Ball and Arnaz decided to prove the studio wrong. They formed a club act together in 1950 and toured the country to wildly positive reviews. They impressed CBS, which greenlit a show starring the couple.
In one of the most famous episodes of I Love Lucy, "Lucy's Italian Movie," Lucy gets into a vat of grapes and stomps them with local Italian women. The scene was entirely unscripted, according to producer Jess Oppenheimer.
During filming, Lucille Ball began to fight with one of the women, opera singer Teresa Tirelli D'Amico. Ball claimed D'Amico almost drowned her during the scene when she got grapes up her nose while shooting.
Tension reportedly grew quickly between William Frawley, who played Fred Mertz, and Vivian Vance, who played his on-screen wife, Ethel Mertz. On the show, the Mertzes regularly made fun of each other, and the unkind words between Vance and Frawley escalated.
Vance allegedly called Frawley an "old poop," while Frawley supposedly described her as an "old fat-ass" and a "b*tch." There was a rumor about the Mertzes starring in their own spinoff show after I Love Lucy ended, but according to some sources, Vance quickly put an end to the prospect, since she refused to work with Frawley any longer.
By some accounts, though, the media may have overstated their disdain for each other. The two may have had a love-hate relationship.

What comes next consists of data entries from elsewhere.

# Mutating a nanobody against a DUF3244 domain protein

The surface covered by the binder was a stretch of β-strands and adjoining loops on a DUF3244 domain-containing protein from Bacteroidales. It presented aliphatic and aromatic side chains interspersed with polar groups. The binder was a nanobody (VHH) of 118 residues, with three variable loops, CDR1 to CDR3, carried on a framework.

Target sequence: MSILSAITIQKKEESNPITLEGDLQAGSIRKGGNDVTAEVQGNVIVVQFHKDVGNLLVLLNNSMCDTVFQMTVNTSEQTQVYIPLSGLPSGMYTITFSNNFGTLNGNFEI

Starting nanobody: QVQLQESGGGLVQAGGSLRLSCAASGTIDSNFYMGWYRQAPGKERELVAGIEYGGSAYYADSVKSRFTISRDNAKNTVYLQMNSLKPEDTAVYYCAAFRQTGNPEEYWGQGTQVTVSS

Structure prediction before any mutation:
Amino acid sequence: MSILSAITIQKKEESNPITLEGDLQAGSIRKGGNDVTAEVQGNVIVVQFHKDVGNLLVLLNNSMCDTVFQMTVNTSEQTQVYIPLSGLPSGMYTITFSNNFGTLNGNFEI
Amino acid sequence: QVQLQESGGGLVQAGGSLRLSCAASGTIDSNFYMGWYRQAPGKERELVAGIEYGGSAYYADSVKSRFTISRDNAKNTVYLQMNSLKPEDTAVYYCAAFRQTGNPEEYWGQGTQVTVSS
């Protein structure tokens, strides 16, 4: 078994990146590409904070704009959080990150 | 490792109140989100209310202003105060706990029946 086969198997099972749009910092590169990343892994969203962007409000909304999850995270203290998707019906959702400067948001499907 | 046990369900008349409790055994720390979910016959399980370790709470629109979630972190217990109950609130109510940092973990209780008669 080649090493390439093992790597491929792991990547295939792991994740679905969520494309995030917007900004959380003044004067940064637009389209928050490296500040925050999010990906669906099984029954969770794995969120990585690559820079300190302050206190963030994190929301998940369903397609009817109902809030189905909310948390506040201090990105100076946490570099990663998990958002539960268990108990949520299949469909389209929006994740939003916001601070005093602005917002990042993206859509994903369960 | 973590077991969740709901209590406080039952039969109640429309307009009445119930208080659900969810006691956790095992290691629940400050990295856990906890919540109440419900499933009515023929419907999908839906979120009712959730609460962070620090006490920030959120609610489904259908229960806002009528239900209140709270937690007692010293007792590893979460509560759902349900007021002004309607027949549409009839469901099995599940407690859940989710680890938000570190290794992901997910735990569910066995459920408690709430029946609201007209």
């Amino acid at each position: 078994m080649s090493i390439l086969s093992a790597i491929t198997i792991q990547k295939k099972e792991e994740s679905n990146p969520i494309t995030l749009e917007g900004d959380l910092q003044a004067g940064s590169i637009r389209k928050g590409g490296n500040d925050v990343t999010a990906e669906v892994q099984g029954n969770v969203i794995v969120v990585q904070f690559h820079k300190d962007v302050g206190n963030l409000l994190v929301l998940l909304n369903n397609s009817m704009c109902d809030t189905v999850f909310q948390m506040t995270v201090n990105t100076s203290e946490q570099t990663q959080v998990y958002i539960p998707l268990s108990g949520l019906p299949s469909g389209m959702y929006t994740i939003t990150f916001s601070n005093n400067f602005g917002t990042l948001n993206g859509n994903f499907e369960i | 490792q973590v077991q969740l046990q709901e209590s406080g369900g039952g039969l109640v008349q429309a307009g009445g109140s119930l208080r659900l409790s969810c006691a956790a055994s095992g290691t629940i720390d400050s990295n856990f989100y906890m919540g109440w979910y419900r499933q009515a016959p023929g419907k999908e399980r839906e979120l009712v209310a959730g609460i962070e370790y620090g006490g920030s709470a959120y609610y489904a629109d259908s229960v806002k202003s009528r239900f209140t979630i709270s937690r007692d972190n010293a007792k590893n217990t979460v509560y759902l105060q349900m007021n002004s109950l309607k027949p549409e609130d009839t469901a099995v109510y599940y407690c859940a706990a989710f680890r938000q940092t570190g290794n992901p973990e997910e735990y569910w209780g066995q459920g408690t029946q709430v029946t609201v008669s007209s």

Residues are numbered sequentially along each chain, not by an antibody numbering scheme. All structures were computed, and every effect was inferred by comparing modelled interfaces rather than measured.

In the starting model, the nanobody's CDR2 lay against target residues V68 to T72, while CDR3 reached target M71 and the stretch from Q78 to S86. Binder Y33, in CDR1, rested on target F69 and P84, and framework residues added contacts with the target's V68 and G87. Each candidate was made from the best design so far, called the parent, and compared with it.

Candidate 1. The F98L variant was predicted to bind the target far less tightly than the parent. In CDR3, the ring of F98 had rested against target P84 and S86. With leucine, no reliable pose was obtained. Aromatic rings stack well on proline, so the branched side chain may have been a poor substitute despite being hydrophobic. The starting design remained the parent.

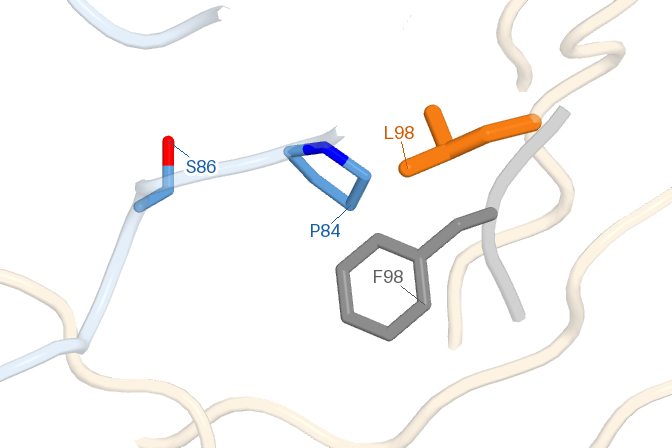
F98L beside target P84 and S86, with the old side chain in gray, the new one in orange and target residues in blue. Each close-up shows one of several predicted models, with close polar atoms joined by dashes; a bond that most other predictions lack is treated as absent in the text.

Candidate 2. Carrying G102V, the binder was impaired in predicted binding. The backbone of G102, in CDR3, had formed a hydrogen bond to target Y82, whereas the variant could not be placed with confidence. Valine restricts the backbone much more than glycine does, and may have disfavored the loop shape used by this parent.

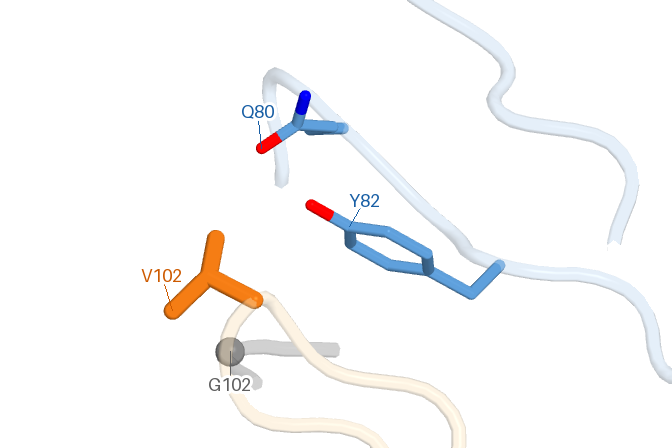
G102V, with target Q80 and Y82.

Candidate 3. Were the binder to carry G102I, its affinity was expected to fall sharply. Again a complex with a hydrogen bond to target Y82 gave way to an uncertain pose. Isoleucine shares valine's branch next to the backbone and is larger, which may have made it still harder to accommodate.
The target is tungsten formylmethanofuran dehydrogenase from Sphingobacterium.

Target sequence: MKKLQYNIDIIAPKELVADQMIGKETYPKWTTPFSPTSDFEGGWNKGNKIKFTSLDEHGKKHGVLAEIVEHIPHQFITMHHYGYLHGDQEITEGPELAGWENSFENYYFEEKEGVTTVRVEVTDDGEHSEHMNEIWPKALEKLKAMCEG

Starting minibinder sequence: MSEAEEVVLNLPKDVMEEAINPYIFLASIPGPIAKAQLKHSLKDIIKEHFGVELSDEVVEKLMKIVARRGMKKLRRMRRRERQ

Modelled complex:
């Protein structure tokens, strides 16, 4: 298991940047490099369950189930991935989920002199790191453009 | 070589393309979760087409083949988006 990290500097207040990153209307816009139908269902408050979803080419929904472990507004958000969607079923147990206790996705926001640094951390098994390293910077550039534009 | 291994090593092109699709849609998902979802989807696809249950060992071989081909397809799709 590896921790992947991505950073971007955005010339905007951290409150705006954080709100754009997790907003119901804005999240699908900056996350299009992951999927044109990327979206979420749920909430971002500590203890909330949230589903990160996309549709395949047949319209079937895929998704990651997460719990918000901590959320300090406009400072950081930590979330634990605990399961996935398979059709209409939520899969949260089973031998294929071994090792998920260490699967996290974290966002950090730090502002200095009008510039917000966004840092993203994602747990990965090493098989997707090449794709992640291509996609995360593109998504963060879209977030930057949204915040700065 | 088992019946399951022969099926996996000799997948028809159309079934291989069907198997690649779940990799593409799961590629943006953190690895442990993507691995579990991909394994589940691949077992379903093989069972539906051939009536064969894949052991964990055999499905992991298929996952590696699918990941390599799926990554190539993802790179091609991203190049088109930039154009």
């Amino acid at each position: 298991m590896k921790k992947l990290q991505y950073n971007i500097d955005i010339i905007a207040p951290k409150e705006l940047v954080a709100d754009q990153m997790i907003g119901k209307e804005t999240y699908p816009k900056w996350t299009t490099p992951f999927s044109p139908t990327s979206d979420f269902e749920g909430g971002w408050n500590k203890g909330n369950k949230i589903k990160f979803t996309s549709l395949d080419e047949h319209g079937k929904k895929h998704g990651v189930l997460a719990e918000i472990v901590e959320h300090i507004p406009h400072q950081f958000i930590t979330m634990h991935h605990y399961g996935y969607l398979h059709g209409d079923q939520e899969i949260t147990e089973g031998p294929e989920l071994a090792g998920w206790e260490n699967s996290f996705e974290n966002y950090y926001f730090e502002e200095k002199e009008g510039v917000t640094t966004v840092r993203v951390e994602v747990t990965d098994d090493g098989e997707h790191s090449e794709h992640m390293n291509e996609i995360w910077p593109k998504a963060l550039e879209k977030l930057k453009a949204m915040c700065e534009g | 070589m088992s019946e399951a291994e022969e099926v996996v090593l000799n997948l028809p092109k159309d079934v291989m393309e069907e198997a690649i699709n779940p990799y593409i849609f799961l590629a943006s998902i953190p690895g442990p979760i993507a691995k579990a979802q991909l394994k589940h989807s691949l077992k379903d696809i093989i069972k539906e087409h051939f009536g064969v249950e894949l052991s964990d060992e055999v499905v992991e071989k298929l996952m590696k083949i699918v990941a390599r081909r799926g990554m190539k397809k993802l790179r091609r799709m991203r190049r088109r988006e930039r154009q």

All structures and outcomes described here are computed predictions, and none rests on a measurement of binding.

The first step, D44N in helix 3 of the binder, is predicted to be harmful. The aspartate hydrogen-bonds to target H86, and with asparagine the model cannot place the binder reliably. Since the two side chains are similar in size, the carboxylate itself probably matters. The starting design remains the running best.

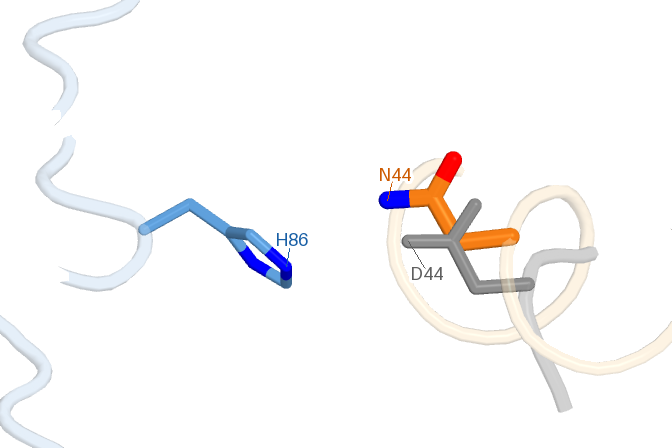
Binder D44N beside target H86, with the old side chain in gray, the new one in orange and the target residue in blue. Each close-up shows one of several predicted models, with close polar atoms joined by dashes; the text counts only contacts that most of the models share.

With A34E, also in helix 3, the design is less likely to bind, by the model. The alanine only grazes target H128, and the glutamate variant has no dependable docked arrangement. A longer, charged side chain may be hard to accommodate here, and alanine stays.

When Lucille Ball discovered she was pregnant at the end of the first season of I Love Lucy, it appeared the show would have to end. Pregnancy was an off-limits subject at the time, but producer Jess Oppenheimer saw it as an opportunity. Oppenheimer decided to essentially sell Ball's pregnancy to the network, though the Ricardos slept in separate twin beds, and no one could say the word "pregnant" on air.
CBS and the major sponsor of the show, Philip Morris, didn't like the idea of including Ball's pregnancy in the show, but ultimately agreed. They called for a priest, minister, and rabbi to oversee the scriptwriting process for the big reveal episode. They titled it "Lucy is Enceinte" - enceinte is French for "pregnant" - and aired it on December 8, 1952.